THE DATA: Begin
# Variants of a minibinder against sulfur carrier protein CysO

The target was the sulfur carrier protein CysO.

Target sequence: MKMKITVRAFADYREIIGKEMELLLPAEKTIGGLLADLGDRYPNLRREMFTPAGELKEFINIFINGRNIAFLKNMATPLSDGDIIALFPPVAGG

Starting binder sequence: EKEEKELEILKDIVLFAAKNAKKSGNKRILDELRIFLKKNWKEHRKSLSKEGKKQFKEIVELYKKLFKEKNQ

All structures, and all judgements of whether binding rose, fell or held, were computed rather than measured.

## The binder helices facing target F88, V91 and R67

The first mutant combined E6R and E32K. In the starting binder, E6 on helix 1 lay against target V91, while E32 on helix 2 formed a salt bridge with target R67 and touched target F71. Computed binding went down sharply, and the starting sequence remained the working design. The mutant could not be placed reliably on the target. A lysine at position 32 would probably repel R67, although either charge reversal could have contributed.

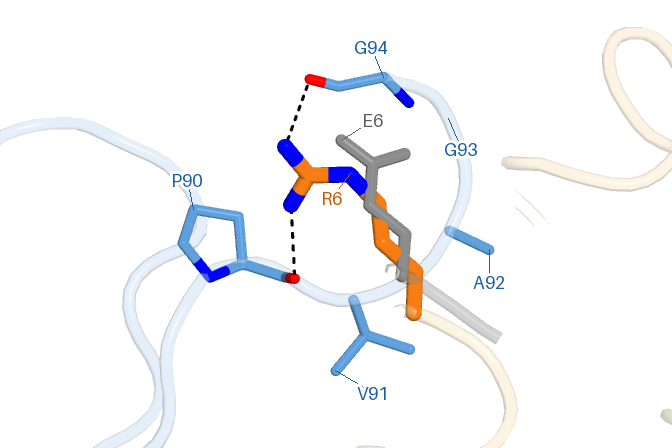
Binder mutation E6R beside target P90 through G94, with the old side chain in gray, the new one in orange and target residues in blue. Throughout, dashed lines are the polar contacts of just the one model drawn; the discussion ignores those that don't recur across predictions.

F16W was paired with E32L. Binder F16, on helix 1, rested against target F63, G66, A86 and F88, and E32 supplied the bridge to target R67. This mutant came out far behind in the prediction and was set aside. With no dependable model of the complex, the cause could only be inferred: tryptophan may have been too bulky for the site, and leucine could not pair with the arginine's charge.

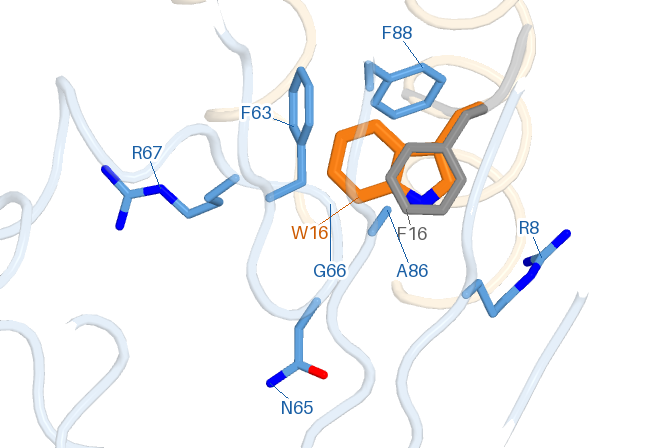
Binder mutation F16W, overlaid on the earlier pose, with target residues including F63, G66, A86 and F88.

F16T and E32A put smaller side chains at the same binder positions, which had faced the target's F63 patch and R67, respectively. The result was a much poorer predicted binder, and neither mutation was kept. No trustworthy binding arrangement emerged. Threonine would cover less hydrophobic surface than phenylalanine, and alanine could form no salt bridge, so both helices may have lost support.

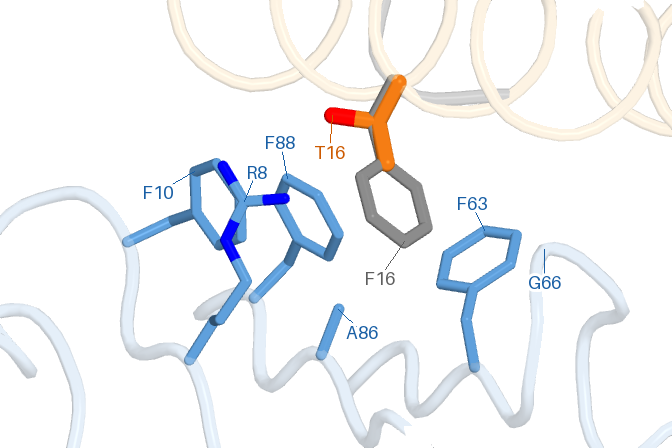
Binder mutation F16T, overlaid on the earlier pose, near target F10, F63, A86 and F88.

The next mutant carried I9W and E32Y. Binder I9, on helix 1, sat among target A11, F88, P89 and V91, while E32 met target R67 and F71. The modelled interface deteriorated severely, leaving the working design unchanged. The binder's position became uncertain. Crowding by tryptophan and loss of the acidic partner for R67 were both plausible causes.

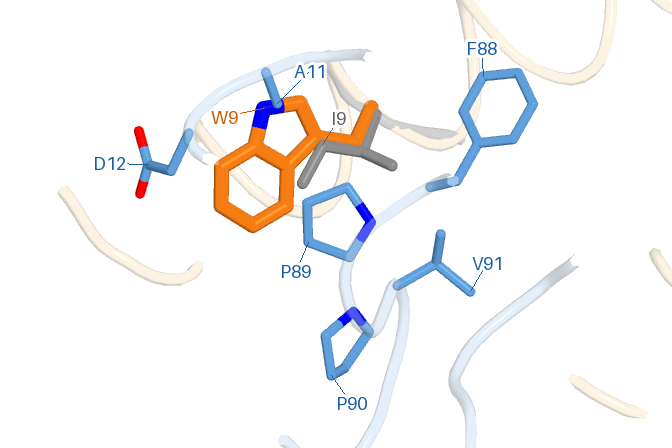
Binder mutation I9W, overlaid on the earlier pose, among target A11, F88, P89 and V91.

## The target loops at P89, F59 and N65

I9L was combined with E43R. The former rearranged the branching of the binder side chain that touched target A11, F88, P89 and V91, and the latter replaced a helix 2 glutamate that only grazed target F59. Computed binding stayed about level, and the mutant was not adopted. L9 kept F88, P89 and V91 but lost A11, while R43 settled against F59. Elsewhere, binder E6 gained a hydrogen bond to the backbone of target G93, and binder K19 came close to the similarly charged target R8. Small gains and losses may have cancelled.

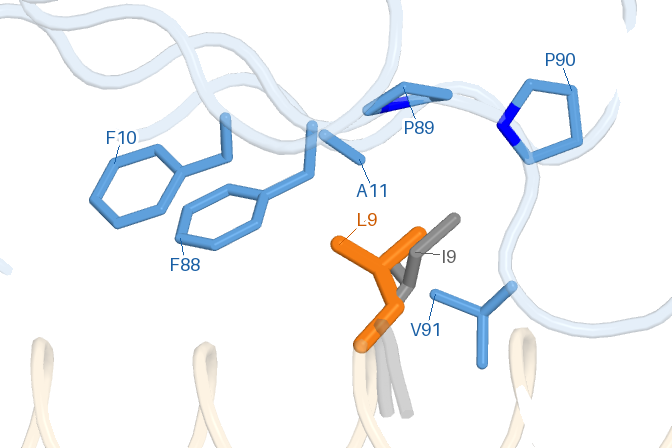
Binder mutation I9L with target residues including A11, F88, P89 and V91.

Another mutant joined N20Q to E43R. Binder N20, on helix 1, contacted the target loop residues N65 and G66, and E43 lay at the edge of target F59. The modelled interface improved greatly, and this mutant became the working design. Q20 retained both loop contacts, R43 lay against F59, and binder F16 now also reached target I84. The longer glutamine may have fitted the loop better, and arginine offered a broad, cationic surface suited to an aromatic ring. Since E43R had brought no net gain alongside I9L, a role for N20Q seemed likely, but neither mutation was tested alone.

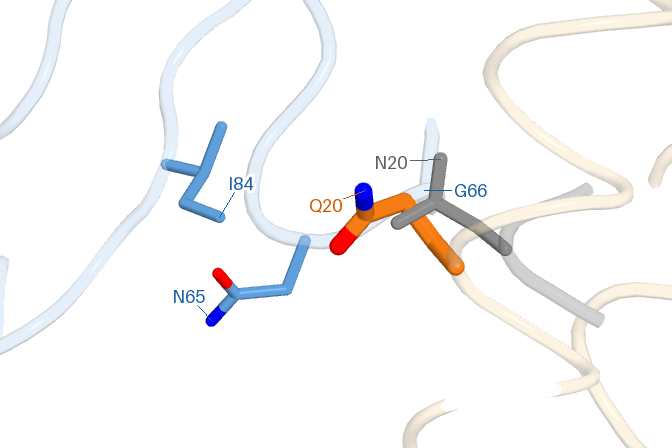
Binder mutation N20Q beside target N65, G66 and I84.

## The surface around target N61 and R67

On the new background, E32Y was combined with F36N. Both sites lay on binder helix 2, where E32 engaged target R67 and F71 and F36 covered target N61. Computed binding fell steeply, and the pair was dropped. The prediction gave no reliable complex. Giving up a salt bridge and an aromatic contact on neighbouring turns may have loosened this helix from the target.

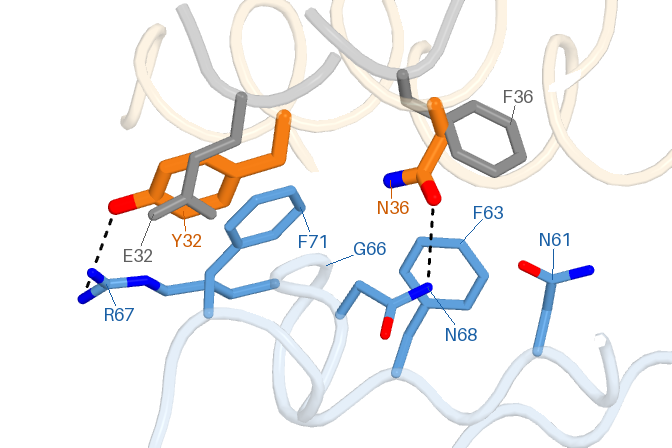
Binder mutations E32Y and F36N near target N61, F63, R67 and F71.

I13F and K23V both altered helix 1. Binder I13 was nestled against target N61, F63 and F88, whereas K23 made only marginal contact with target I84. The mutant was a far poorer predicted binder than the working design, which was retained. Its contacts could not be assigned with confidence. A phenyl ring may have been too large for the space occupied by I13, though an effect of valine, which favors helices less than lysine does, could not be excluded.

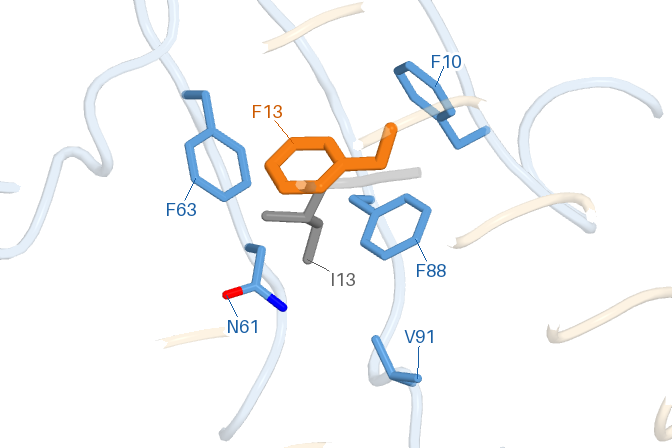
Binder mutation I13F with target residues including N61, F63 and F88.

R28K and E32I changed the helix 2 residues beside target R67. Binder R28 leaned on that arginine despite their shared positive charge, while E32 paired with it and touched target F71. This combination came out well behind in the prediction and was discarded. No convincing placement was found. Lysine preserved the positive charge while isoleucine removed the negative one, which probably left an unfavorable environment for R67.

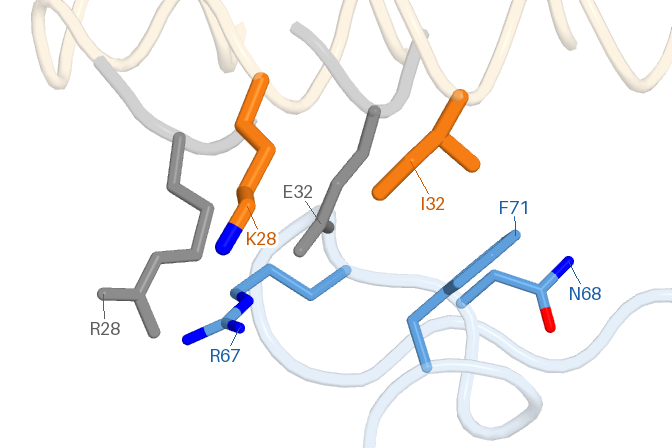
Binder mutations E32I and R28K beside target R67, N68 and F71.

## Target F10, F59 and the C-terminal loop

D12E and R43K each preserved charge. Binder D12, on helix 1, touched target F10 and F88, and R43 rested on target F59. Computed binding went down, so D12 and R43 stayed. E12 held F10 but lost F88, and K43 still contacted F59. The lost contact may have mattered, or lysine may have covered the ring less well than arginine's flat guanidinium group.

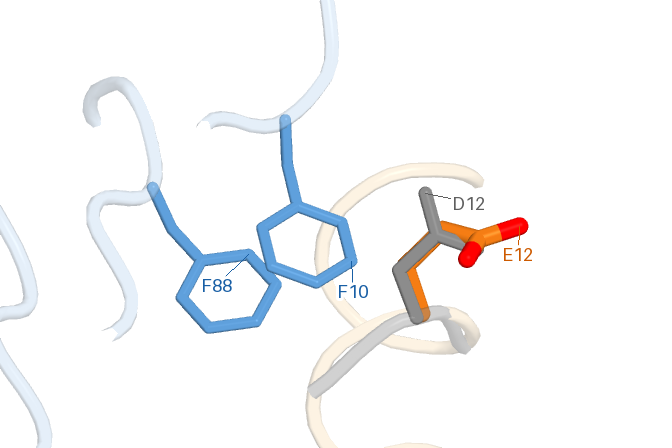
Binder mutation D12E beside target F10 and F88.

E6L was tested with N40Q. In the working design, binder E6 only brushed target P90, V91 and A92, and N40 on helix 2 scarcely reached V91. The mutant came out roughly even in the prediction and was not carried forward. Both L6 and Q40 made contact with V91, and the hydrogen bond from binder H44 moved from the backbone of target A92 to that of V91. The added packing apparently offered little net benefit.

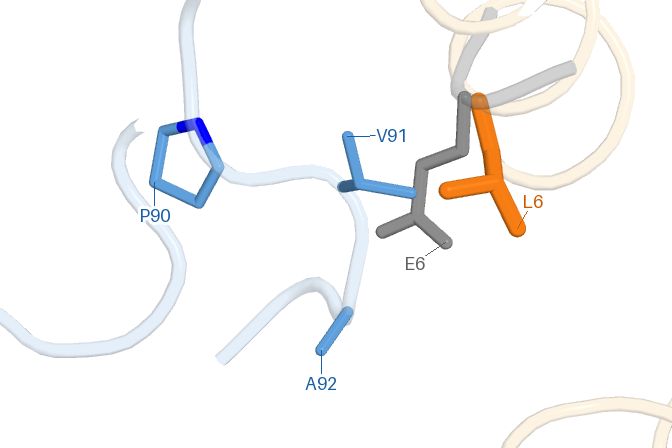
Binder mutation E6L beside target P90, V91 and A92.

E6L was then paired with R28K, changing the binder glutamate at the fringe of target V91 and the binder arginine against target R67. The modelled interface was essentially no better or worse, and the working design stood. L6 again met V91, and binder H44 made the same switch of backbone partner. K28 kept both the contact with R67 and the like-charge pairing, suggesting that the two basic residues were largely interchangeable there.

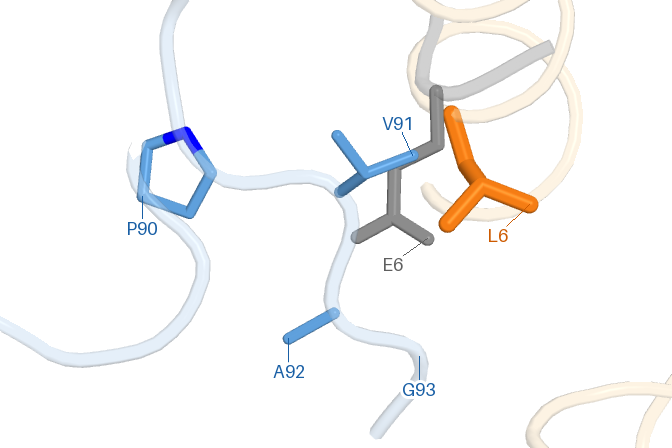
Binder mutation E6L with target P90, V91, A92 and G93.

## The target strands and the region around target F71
THE DATA: End
* PROBLEM DETAILS:
In the data above, take the line with "I9L was combined", the line with "Binder mutation I9L", and every line between, and set them down exactly without pictures.

* SOLUTION TO THE PROBLEM:
I9L was combined with E43R. The former rearranged the branching of the binder side chain that touched target A11, F88, P89 and V91, and the latter replaced a helix 2 glutamate that only grazed target F59. Computed binding stayed about level, and the mutant was not adopted. L9 kept F88, P89 and V91 but lost A11, while R43 settled against F59. Elsewhere, binder E6 gained a hydrogen bond to the backbone of target G93, and binder K19 came close to the similarly charged target R8. Small gains and losses may have cancelled.

Binder mutation I9L with target residues including A11, F88, P89 and V91.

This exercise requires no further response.